Author Response File: Author Response.docx

Reviewer 3 Report

The manuscript reports a detailed study on the encapsulation of the hydrophobic drug Voriconazole (VRC), in polymeric nanobeads hydroxypropyl with incorporated β-cyclodextrin (HPβCD) for system design purposes for enhanced solubility and bioactivity.

The work presented here is interesting and the experiments have been performed correctly. The manuscript is very well written and easy to read. It is necessary to emphasize that the cited literature is very well processed and used in an exemplary way in explaining the experimental result.
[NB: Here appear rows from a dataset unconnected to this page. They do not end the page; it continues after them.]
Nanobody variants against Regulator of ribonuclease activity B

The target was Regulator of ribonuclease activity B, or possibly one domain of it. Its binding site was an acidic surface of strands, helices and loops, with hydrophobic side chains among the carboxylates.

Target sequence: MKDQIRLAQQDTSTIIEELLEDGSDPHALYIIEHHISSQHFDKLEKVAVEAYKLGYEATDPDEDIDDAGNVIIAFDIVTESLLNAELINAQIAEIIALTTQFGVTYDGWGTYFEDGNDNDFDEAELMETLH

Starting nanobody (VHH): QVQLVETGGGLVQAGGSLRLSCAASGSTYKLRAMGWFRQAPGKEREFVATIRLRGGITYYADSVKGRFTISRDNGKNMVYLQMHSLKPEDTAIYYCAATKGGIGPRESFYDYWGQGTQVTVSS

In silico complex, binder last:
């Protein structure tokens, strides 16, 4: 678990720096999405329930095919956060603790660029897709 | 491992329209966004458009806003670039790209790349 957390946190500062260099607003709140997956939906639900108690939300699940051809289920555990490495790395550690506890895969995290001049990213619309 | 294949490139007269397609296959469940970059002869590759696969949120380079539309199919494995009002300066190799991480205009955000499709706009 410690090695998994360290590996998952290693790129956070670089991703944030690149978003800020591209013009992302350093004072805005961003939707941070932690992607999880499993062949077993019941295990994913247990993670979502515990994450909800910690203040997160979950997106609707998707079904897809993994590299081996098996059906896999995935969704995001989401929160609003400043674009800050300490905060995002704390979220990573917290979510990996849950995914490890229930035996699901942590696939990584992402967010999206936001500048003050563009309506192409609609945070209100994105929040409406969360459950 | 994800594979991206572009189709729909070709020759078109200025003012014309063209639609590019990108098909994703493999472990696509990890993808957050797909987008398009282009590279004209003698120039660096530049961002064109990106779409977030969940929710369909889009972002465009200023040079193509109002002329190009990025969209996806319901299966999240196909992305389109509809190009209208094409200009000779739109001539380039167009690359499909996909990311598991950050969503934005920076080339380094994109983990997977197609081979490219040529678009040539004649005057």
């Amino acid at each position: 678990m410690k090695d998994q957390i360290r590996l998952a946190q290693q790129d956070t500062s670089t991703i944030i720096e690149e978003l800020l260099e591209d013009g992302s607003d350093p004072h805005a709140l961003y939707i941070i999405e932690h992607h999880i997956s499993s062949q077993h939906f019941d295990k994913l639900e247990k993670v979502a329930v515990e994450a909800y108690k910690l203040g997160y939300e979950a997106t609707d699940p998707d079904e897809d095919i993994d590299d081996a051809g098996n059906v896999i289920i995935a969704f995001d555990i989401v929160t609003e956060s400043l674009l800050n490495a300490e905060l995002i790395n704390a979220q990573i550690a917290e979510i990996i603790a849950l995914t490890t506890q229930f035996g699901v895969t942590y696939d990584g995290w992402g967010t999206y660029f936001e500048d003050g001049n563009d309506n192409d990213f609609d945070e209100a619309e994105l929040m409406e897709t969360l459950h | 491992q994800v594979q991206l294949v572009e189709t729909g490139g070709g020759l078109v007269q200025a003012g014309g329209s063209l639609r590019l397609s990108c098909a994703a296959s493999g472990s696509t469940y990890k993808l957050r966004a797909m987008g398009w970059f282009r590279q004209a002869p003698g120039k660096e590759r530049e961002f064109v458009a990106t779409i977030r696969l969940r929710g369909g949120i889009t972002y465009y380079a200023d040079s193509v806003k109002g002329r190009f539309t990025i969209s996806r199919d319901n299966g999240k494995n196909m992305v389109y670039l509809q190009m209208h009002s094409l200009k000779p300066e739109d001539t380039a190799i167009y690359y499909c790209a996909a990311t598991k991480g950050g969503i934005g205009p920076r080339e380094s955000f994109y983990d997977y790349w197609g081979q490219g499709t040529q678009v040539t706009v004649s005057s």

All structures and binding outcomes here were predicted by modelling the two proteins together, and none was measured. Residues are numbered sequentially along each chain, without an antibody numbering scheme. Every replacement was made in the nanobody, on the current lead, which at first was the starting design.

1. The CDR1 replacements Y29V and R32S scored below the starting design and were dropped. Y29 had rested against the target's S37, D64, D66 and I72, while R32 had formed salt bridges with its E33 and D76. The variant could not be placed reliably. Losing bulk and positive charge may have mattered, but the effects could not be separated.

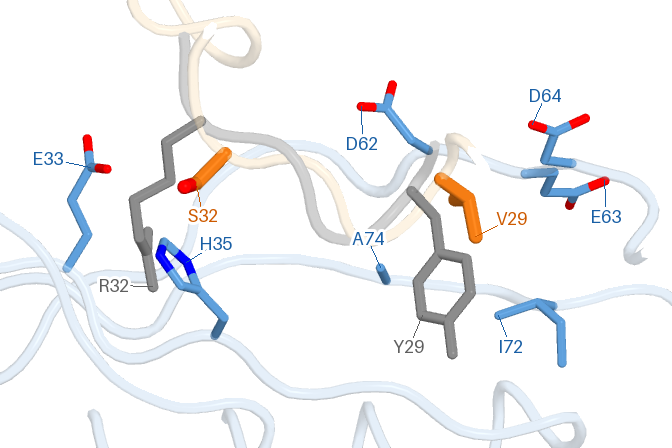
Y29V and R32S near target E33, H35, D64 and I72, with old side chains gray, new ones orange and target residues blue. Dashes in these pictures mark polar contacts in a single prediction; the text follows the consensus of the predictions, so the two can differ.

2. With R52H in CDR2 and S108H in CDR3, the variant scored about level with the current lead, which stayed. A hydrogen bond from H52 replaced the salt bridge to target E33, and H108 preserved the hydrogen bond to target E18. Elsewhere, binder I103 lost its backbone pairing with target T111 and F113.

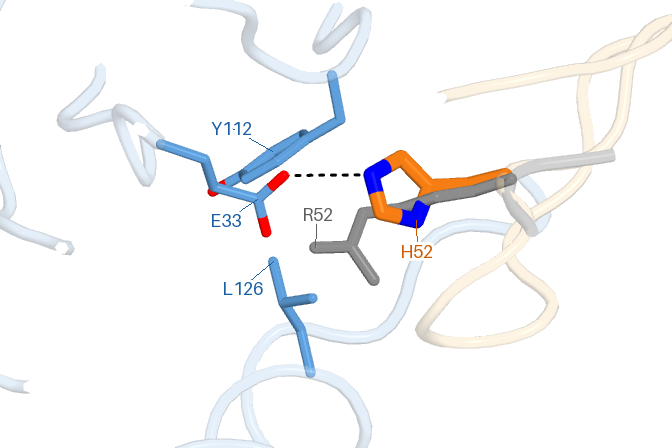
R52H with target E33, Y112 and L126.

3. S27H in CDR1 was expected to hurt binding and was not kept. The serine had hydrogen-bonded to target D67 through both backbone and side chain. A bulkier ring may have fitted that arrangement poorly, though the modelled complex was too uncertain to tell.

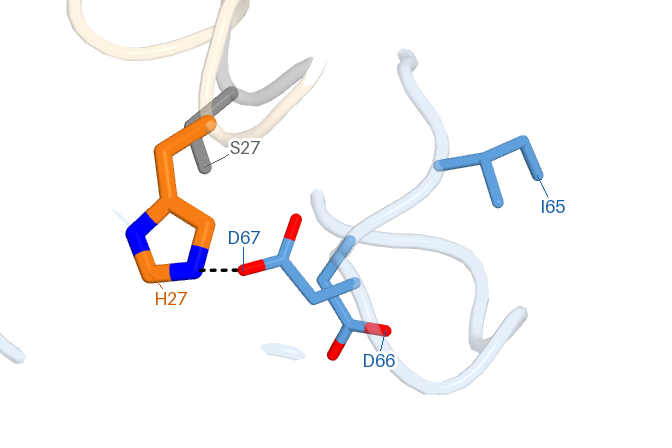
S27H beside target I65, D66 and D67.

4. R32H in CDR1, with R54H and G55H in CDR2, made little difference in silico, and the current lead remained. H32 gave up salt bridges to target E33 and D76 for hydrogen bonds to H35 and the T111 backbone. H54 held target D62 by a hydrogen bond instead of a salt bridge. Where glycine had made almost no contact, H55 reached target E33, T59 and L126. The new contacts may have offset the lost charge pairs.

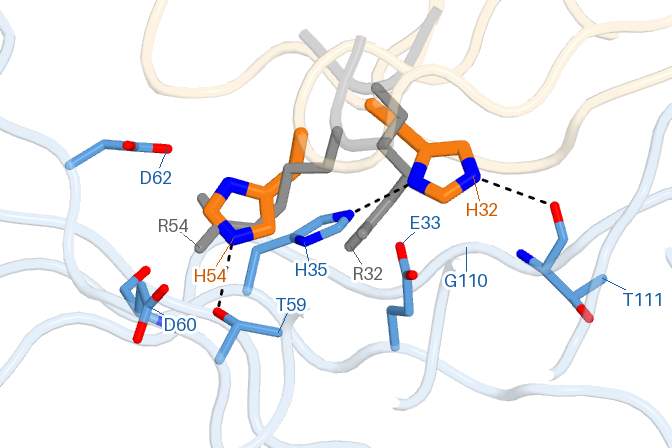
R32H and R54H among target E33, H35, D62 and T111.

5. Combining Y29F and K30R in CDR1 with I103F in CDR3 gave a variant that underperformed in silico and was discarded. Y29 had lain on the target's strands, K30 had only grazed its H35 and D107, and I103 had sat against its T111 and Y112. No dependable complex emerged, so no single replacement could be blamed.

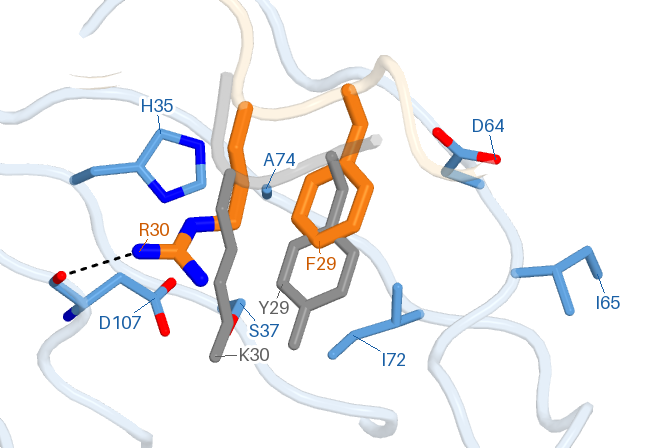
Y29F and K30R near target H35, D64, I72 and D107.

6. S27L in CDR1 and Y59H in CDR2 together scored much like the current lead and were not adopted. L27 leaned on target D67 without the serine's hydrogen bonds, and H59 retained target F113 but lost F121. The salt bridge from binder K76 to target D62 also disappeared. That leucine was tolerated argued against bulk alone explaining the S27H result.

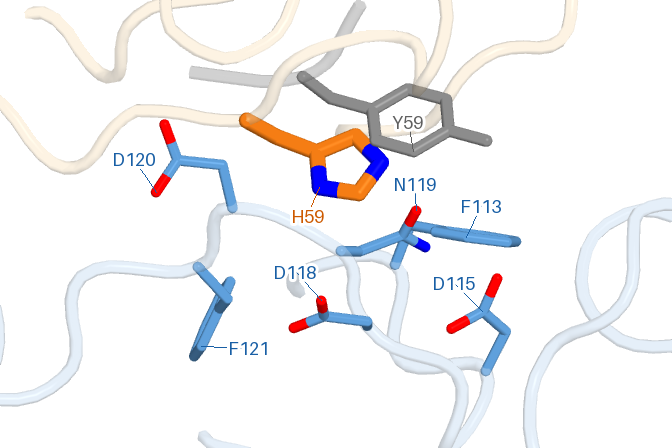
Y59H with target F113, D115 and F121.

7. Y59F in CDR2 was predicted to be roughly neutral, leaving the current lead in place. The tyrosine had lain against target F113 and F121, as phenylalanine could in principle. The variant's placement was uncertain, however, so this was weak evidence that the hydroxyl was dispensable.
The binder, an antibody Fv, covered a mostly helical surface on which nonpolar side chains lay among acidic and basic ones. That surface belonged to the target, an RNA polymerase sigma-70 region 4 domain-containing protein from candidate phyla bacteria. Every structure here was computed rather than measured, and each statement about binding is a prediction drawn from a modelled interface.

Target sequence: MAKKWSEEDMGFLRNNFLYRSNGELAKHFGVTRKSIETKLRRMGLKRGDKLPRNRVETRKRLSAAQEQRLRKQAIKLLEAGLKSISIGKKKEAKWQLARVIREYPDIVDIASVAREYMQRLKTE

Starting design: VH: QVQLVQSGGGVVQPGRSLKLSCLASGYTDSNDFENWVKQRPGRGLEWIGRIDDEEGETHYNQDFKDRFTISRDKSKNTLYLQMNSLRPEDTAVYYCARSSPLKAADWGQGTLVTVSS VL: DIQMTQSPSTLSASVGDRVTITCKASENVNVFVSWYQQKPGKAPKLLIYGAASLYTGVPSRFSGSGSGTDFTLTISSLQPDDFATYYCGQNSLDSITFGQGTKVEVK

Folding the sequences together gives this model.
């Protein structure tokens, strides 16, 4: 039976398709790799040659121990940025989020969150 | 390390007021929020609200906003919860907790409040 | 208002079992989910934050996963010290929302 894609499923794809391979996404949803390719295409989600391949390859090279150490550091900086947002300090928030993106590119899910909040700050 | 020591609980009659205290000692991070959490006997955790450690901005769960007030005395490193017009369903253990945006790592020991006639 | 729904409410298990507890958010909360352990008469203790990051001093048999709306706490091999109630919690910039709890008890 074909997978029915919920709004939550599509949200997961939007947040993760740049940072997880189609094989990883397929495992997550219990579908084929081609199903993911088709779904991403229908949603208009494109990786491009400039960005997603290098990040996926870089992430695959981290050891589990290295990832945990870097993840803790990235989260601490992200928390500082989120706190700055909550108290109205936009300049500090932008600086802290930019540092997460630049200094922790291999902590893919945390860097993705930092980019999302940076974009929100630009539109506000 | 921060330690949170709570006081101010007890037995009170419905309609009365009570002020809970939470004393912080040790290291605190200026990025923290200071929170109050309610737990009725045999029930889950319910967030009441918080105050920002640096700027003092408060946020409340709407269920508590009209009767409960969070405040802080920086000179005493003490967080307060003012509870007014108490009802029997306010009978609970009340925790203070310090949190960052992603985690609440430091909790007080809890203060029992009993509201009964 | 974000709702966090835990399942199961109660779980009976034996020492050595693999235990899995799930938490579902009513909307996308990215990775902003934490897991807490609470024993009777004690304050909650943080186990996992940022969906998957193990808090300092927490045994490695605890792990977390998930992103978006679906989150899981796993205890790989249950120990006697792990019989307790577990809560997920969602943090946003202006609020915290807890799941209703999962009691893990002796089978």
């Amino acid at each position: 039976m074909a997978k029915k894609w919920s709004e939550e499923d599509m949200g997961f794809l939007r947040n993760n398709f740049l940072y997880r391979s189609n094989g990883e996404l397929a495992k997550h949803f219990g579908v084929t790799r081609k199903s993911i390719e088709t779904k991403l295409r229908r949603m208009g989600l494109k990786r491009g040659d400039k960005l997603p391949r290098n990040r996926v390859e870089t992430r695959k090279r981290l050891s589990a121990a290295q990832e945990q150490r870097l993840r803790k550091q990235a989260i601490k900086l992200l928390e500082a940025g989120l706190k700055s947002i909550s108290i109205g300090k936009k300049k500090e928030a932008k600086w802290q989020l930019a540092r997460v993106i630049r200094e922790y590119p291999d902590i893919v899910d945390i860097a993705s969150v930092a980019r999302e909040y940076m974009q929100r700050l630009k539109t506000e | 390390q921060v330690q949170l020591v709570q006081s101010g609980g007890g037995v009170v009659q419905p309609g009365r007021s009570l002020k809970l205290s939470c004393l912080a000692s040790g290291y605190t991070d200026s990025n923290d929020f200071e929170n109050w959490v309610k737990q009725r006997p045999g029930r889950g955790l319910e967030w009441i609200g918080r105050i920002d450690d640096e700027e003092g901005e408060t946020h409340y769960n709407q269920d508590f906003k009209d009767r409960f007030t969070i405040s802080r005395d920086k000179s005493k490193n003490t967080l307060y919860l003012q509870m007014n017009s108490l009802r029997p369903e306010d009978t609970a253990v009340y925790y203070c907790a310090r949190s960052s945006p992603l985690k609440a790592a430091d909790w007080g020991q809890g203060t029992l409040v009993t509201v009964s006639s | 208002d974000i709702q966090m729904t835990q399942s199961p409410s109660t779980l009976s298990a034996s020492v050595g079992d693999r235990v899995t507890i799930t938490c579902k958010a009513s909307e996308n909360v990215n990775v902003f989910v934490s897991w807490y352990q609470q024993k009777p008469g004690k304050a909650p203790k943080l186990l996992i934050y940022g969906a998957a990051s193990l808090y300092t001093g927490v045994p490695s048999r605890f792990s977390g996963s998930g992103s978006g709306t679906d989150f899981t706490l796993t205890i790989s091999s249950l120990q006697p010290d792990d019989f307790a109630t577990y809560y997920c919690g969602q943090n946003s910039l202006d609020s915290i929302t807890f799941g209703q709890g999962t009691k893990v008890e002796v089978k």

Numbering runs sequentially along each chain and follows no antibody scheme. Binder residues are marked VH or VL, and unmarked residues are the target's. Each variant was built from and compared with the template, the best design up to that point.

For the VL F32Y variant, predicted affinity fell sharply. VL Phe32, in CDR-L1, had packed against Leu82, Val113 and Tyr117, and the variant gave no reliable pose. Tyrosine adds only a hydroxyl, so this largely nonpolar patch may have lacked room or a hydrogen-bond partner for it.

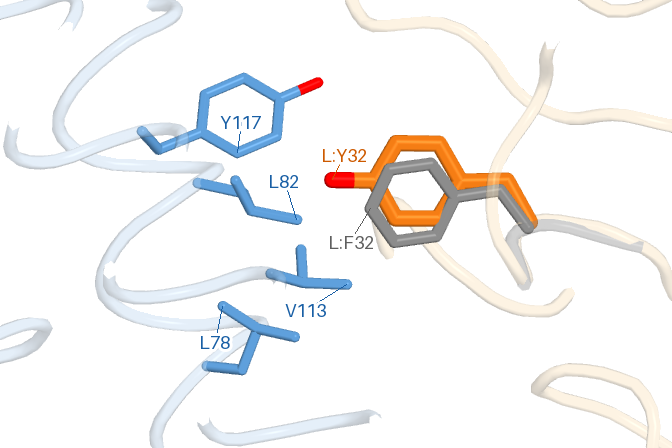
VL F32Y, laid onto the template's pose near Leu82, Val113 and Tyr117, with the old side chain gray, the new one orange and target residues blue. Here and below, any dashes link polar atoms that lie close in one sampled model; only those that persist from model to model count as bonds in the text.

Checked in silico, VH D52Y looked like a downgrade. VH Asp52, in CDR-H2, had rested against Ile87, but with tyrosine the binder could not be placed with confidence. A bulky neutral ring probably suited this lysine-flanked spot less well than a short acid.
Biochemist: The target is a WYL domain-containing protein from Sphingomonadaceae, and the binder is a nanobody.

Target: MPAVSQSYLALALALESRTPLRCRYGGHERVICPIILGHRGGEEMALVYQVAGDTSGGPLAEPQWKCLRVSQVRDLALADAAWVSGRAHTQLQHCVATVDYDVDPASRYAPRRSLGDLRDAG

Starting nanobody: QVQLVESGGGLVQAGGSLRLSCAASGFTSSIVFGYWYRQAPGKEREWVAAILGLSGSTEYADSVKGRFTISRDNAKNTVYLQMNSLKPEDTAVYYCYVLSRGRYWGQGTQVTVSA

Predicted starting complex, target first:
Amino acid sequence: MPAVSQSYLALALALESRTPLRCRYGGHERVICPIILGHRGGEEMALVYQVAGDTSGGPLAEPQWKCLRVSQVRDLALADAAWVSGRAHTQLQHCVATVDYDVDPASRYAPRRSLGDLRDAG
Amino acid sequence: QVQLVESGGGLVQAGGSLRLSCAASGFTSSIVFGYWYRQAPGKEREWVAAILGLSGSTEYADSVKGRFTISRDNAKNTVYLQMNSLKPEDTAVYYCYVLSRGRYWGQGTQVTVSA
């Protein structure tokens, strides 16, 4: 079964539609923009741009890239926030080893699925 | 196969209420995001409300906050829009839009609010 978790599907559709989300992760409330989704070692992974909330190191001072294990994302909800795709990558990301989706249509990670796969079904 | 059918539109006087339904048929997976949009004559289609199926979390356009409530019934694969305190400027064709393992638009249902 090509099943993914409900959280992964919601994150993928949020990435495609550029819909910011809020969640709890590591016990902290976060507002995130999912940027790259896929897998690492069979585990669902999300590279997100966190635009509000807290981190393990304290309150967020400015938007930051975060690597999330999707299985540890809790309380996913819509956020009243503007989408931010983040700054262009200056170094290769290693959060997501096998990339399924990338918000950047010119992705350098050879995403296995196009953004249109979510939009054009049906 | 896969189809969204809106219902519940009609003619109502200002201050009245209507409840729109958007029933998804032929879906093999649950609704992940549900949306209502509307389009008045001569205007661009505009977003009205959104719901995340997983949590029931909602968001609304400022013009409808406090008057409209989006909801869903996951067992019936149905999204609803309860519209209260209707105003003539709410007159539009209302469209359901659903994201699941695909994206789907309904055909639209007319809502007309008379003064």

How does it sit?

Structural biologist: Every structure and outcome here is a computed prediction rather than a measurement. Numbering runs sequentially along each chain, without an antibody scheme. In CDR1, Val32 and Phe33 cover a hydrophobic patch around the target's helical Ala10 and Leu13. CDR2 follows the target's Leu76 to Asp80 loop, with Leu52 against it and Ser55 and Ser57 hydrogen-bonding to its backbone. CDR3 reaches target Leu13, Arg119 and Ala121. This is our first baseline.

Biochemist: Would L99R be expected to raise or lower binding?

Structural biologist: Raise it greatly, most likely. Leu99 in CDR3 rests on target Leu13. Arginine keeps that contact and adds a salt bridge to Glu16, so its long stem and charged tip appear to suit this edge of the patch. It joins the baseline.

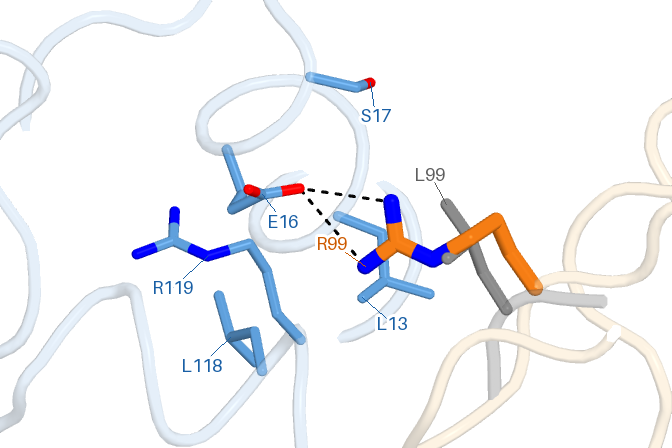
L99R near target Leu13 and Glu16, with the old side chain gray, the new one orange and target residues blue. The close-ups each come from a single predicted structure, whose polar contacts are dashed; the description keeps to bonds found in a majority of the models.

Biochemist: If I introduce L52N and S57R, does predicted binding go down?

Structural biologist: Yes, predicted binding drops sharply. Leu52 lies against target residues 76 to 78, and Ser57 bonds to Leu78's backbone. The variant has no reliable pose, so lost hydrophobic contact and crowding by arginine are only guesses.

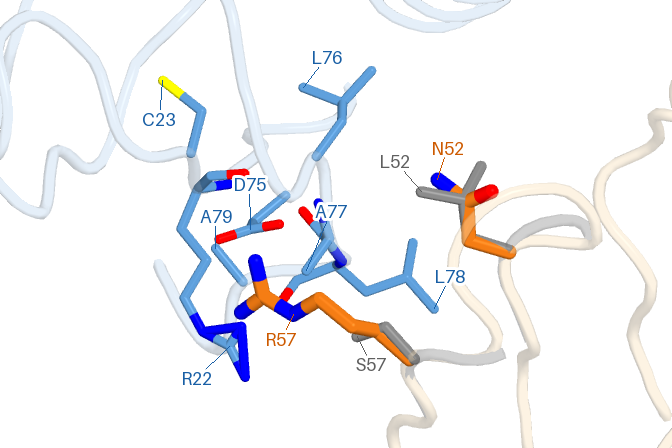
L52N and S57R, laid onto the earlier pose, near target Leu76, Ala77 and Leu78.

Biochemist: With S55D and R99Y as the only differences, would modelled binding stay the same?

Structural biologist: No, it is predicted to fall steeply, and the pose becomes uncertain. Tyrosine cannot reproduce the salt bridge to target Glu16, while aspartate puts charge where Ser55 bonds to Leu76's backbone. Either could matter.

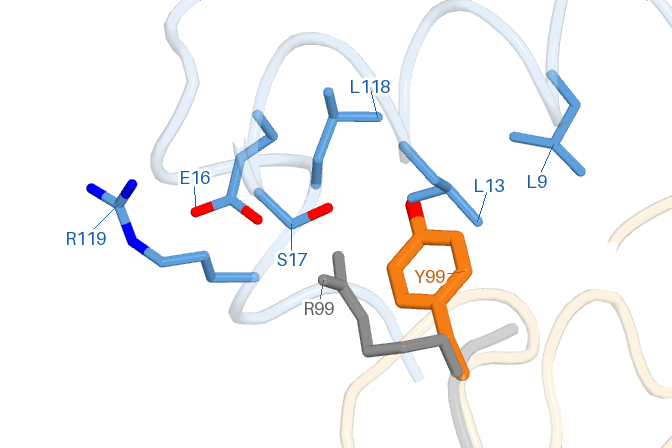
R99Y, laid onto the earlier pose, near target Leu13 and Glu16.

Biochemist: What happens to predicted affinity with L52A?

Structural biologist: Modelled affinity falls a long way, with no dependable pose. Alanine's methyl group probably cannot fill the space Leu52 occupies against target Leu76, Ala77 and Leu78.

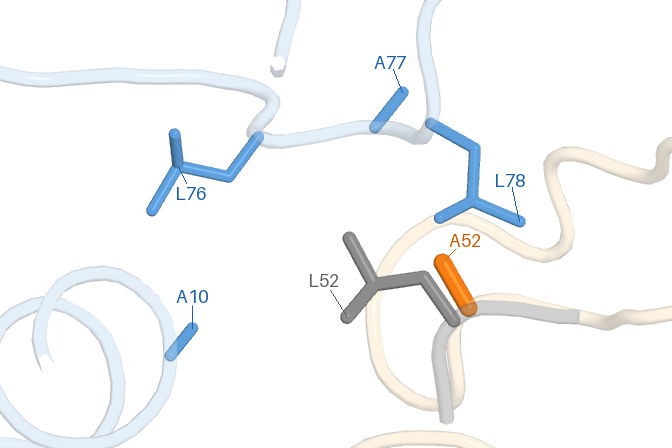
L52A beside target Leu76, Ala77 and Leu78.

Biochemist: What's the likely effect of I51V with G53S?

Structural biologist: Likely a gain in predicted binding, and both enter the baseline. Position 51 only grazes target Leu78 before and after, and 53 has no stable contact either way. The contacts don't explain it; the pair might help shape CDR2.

I think this manuscript is well written and showed clear results with detailed characterization of the system for the purpose of storage and controlled storage and drug realization. Furthermore, are described In-vitro/In-Vivo study analysis and the study of molecular dynamics.

 

In conclusion, this manuscript could be accepted for publication in the Pharmaceutics journal at the present stage.

Author Response

The manuscript reports a detailed study on the encapsulation of the hydrophobic drug Voriconazole (VRC), in polymeric nanobeads hydroxypropyl with incorporated β-cyclodextrin (HPβCD) for system design purposes for enhanced solubility and bioactivity.

The work presented here is interesting and the experiments have been performed correctly. The manuscript is very well written and easy to read. It is necessary to emphasize that the cited literature is very well processed and used in an exemplary way in explaining the experimental result.

I think this manuscript is well written and showed clear results with detailed characterization of the system for the purpose of storage and controlled storage and drug realization. Furthermore, are described In-vitro/In-Vivo study analysis and the study of molecular dynamics.

 

In conclusion, this manuscript could be accepted for publication in the Pharmaceutics journal at the present stage.

Round 2

Reviewer 2 Report

Point 9:  Section 2.3.1- Orgaing solvent, in which the drug has excellent solubility, is always used for % EE, as it can easily extract all the drugs from the complex. If water or buffer is used, like in this case, there are chances that all drugs will not be extracted and % EE results will be wrong.

Thank you for your valuable suggestion. In entrapment efficiency, ethanol and deionized water was used in 1:1 ratio. The same has been corrected in the manuscript file.

Were the experiments performed again? Please perform the experiment again before changing the method in manuscript.

Point 11. PSD and zeta potential methods provide sample preparation methods.

 

Sample preparation method has been added in the manuscript file as advised,

Need sample preparation method such as dilution and what conc of sample used for PSD and zeta analysis.

Point 14: Section 2.6 - Way Rabbits were used for acute toxicity studies instead of rats and mice. Please provide proper justification and also provide ethical board approval for the use of rabbits for such a small study which can be easily done on rats and mice. Killing 15 rabbits for the acute study is not justifiable. 

 

            Rabbits were used for studies owing to easy availability in the animal house of faculty of Pharmacy. Due to breeding of rats and mice, they were not available in sufficient number       so rabbits were used for the study and same was approved also by the Ethical Committee           of Pharmacy as well as Bahauddin Zakariya University, Multan. Ethical Board approval is           attached with the manuscript file already.

Availability of Rabbits generally is very difficult than Rats and Mice. However, availability should not be the reason for using higher animals than Rats and Mice for studies without testing in lower animals first.

Point 15: Section 2.8 - Why were VRC and polymer beads solubilized in PEG? Which molecular weight was PEG used? At what concentration was the study performed? The method is not clear and needs extensive modification.

 

VRC was solubilized in PEG owing to already published data in the reference cited here. PEG used was of MW1450 whereas concentration used was 0.5 %.

From the comment, I understand that a PEG solution was used for solubilization, which is unclear in the manuscript. The manuscript suggests use of pure PEG for the solubilization of the drug. Please make a clear sentence in the manuscript.